Since the 1970s, Carroll Dunham (b. 1949) has developed a unique pictorial language in a significant oeuvre encompassing painting, drawing, print and sculpture. Employing a formal mastery of line, texture and colour, Dunham’s distinctive body of work continually engages new and recurring modes of art-making.
Drawing on the art historical canon but also on pop culture including sci-fi and cartoons, Dunham revisits enduring themes that comprise our existence – trees, guns, the planet, bathers and wrestlers amongst others – while simultaneously exploring the formal attributes of painting. Riding the line between abstraction and figuration, planes of strong colour and Dunham’s curvilinear line activate the energetically-charged works.
Through anthropomorphic forms, vivid abstractions, surreal landscapes and archetypal figures, the artist demonstrates his fascination and unique ability to play with scale, orientation and composition to give physical form to psychologically challenging imagery. Dunham’s careful choreography provides insight into his subjects’ complex internal world.
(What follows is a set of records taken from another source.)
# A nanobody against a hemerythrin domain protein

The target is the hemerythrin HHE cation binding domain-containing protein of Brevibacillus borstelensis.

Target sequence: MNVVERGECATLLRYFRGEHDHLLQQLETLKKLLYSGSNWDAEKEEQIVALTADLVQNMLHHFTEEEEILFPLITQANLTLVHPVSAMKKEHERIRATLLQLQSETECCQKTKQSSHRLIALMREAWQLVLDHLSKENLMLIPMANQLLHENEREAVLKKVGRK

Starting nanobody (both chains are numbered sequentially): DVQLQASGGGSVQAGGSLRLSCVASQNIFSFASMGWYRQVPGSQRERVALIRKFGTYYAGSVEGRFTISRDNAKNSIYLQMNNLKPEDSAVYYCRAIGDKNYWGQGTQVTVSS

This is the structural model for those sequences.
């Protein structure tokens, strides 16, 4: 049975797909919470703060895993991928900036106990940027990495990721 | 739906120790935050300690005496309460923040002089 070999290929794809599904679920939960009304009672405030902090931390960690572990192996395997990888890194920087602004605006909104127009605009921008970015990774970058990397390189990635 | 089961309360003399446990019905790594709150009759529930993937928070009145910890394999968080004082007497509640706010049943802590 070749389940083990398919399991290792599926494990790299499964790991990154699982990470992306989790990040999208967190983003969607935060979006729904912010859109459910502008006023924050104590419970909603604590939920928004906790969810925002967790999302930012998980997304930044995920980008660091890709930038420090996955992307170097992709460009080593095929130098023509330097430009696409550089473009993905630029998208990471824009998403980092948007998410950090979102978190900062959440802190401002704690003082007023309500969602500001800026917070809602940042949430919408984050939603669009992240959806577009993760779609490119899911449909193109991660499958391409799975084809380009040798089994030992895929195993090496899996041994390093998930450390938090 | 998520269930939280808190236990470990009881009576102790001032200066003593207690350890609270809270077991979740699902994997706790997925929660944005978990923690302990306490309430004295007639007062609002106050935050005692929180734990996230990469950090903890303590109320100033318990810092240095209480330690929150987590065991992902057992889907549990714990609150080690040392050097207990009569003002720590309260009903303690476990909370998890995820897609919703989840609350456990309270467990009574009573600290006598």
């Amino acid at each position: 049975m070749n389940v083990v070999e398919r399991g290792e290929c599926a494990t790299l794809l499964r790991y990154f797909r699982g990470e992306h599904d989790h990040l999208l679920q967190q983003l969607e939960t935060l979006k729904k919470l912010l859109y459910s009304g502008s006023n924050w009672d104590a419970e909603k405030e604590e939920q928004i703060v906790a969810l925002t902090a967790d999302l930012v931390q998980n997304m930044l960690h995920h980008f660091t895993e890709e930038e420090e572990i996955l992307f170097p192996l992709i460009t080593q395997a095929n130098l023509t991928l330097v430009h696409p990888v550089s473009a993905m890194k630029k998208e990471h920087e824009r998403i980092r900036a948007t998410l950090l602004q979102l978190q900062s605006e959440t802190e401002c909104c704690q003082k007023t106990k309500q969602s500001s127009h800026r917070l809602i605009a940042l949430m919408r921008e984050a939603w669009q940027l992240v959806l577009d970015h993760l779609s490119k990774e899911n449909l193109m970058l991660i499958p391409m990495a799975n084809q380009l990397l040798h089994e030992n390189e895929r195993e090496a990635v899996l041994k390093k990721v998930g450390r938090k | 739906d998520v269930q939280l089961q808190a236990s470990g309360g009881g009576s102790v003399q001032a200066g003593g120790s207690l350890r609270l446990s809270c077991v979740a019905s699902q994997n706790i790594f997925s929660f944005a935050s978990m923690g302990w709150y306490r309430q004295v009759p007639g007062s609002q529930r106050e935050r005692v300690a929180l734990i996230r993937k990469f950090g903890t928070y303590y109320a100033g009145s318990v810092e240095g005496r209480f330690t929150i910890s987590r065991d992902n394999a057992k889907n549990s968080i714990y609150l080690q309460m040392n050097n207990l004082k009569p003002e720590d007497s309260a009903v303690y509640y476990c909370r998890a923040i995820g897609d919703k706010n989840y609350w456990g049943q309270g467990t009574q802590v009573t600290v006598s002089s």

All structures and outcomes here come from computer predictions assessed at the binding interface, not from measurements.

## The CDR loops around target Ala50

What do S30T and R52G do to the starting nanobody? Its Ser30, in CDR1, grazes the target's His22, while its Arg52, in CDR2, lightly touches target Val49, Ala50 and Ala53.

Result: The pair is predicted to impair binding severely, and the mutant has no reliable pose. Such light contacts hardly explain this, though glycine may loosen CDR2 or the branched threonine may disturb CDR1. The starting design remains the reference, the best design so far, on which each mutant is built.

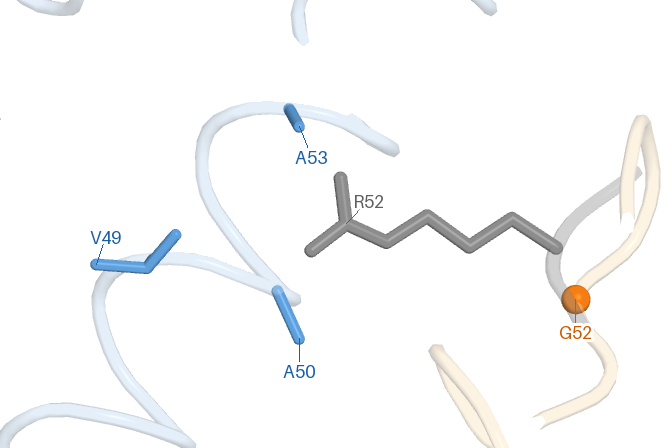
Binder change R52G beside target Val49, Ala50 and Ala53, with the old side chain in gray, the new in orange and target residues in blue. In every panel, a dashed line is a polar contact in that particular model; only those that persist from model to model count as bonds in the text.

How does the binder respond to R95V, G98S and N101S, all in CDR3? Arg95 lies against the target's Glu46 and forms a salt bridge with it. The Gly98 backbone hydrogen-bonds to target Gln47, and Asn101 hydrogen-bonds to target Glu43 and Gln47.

‘Dunham’s paintings conjure everyday realities as both more and less than real; the so-called ordinary is unfamiliar, new terrain, politically, sexually, environmentally. Fictional portraits of the known moving into an unknown, they show vivacity, even about the incapacity to know the future. I mean, they have a vitality, these frank, beautiful misfits, or funny, smart disturbances. Not stories but wordless pictures.’